With winter fast approaching, it is time to shift your focus on what you will do during winter. For sports enthusiasts, this is the time to look forward to the various winter sports that you can participate in. And there are so many to choose from. One of the most popular winter sports is snowshoeing. It’s a great sport that can be enjoyed by people of all ages.

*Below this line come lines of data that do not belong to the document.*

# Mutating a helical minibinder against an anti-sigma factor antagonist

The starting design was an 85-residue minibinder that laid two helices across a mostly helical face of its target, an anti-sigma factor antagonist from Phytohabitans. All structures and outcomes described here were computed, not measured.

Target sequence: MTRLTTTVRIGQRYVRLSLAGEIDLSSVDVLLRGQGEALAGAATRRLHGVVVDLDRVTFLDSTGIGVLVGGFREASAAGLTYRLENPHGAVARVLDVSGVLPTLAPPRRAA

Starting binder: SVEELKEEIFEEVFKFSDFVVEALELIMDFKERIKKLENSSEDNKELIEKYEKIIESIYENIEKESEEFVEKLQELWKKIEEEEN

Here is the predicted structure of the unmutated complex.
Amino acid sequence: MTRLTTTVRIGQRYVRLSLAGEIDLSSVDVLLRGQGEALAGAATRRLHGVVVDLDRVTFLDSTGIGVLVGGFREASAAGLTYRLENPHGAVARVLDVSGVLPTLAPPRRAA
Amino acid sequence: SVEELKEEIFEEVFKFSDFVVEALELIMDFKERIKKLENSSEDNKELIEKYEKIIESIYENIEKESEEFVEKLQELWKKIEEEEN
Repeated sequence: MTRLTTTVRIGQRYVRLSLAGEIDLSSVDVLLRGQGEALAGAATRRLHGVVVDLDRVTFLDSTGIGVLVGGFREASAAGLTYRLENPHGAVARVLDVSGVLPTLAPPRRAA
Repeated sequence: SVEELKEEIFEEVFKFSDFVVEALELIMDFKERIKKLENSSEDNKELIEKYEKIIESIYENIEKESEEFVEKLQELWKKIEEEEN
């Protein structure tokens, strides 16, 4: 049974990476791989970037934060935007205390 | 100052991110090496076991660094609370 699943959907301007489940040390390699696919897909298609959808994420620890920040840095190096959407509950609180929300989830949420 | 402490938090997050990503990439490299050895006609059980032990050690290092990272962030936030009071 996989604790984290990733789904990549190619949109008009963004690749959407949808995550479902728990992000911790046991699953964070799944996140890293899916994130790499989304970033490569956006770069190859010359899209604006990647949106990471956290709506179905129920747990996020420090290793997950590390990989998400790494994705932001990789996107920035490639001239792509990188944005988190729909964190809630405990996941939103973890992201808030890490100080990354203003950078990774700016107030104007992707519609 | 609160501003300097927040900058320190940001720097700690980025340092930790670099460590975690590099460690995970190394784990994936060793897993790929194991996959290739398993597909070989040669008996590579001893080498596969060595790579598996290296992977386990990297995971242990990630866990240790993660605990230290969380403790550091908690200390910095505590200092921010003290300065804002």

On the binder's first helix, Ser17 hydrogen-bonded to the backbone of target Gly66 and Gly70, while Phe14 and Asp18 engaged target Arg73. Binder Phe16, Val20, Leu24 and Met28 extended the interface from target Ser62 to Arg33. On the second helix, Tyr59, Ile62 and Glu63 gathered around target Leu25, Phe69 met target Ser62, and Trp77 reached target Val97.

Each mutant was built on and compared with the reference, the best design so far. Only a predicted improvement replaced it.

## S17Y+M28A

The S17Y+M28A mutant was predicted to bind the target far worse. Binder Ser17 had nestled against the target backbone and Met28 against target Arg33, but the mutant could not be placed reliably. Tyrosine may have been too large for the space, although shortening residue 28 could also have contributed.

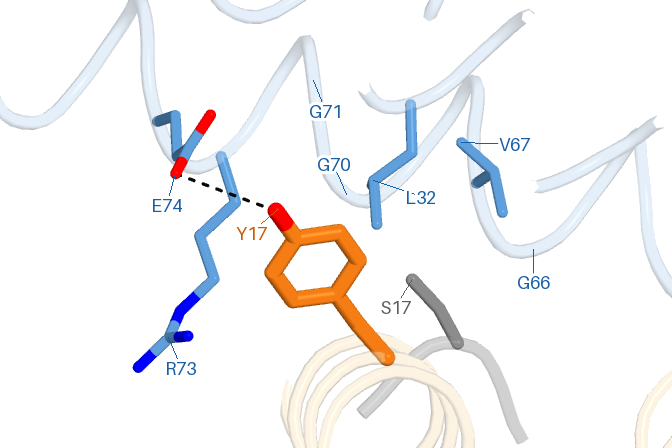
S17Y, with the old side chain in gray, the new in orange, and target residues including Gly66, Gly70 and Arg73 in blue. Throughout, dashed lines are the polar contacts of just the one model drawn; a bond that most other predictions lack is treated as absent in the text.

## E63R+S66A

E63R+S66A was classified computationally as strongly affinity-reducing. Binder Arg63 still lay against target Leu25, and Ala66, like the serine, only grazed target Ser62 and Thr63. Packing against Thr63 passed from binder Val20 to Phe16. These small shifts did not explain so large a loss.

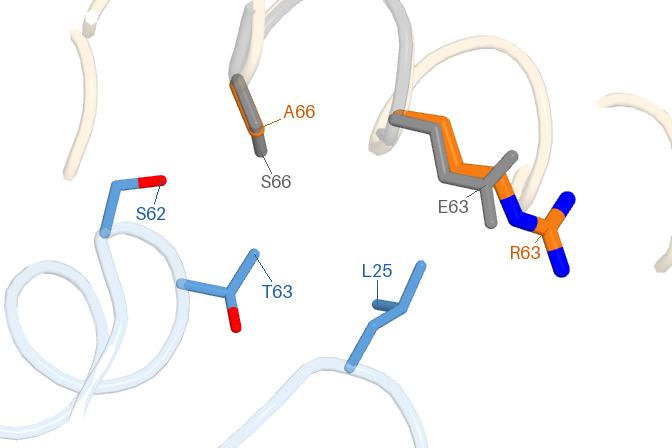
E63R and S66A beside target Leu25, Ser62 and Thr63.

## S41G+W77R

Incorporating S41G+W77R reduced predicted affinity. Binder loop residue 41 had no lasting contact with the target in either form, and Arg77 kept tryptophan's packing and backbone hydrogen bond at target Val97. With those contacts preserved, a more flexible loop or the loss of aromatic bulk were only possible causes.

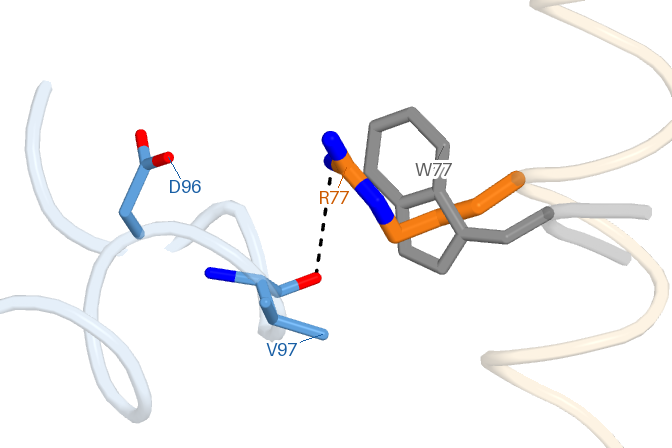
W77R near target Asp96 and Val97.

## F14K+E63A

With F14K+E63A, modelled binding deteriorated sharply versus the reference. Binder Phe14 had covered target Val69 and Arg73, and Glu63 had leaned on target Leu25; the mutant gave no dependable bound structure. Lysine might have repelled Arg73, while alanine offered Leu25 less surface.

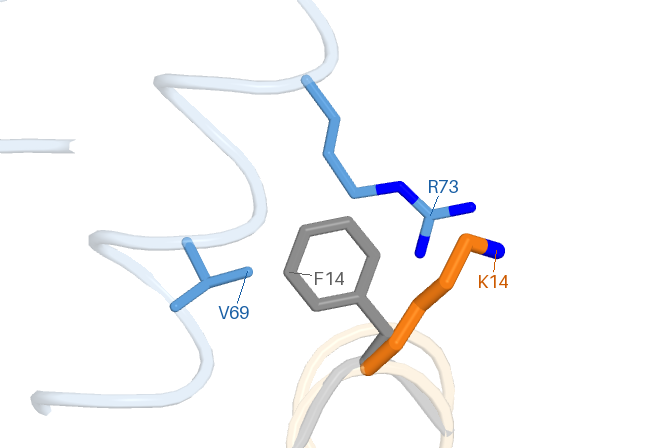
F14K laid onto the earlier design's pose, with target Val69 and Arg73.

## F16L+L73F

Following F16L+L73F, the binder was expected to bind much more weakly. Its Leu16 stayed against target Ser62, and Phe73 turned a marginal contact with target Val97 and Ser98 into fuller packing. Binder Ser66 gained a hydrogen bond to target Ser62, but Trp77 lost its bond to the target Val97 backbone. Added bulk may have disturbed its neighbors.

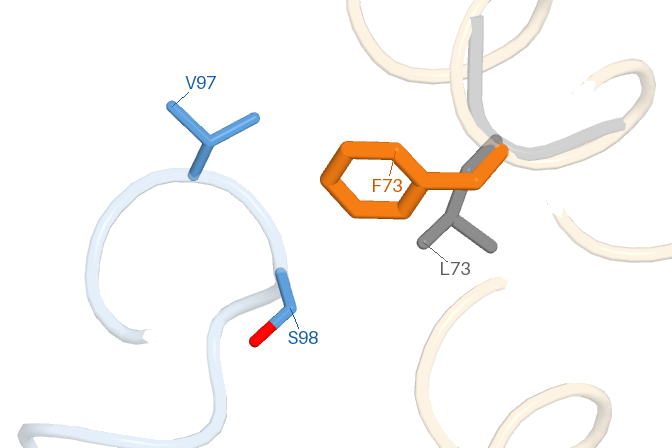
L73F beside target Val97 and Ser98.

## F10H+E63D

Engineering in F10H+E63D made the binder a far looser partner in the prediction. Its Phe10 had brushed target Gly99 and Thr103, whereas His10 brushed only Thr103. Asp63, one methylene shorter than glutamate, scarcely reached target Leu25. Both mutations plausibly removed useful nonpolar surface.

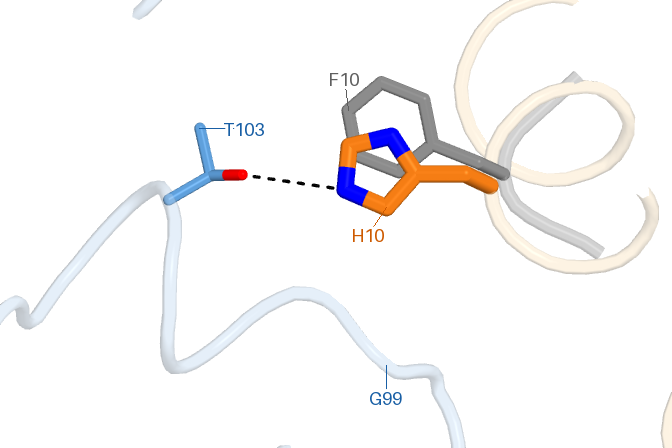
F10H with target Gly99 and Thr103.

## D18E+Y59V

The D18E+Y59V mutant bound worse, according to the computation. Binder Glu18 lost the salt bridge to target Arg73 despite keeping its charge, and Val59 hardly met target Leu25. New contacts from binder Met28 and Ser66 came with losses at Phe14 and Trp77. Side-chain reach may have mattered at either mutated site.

Snowshoeing require the use of a special shoe whose function is to help distribute a person’s weight so that it makes it easier to walk on top of the snow. The shoes look like tennis rackets that have a strap attached to it to secure the foot. To be able to perform well with snowshoes, you must be fit. Here are some life tips you can follow to get you in top form for snowshoeing.
Diet
Start by shifting to a good diet. Load up on vegetables, fruits and fish while limiting your intake of read meat, junk food and food that is oily or fried. Sweets should be taken in moderation. (This life tip can help improve not just your snowshoeing skills, but your general energy levels. You can find other life tips in our articles on the fun way to cut fat from your diet, and some low-fat, high-protein diet alternatives like tofu.
Resistance training
Snowshoeing will test your resistance because it will work your legs a lot. That’s why you will need to build your strength with resistance training. Add more cardio workouts in your training regimen. You can add various types of cardio activities like running or using the stationary bike. Aerobic exercises are also a big help in building your resistance. One unorthodox way of building resistance is by inhaling steam. The steam will help unclog your respiratory system, which will allow you to breathe more easily.
Practice makes perfect
Even if snow hasn’t started falling yet, you can go through the motions of snowshoeing already to help acclimatize your body to the movements of your body when using snow shoes. Go on hikes or go up long flights of stairs (the stairs in tall buildings are the most ideal). You can even take the steps two or three to really build up those leg muscles.
Building lower body strength
Your lower body will be the most worked up parts of your anatomy once you get in those snowshoes. Anticipate this already by strengthening your lower body. Walking and jogging are great activities. Squats and sit-ups or crunches are also great exercises. Use the gym’s ladder machine to really give your leg muscles a workout. To further increase your training, walk any chance you get.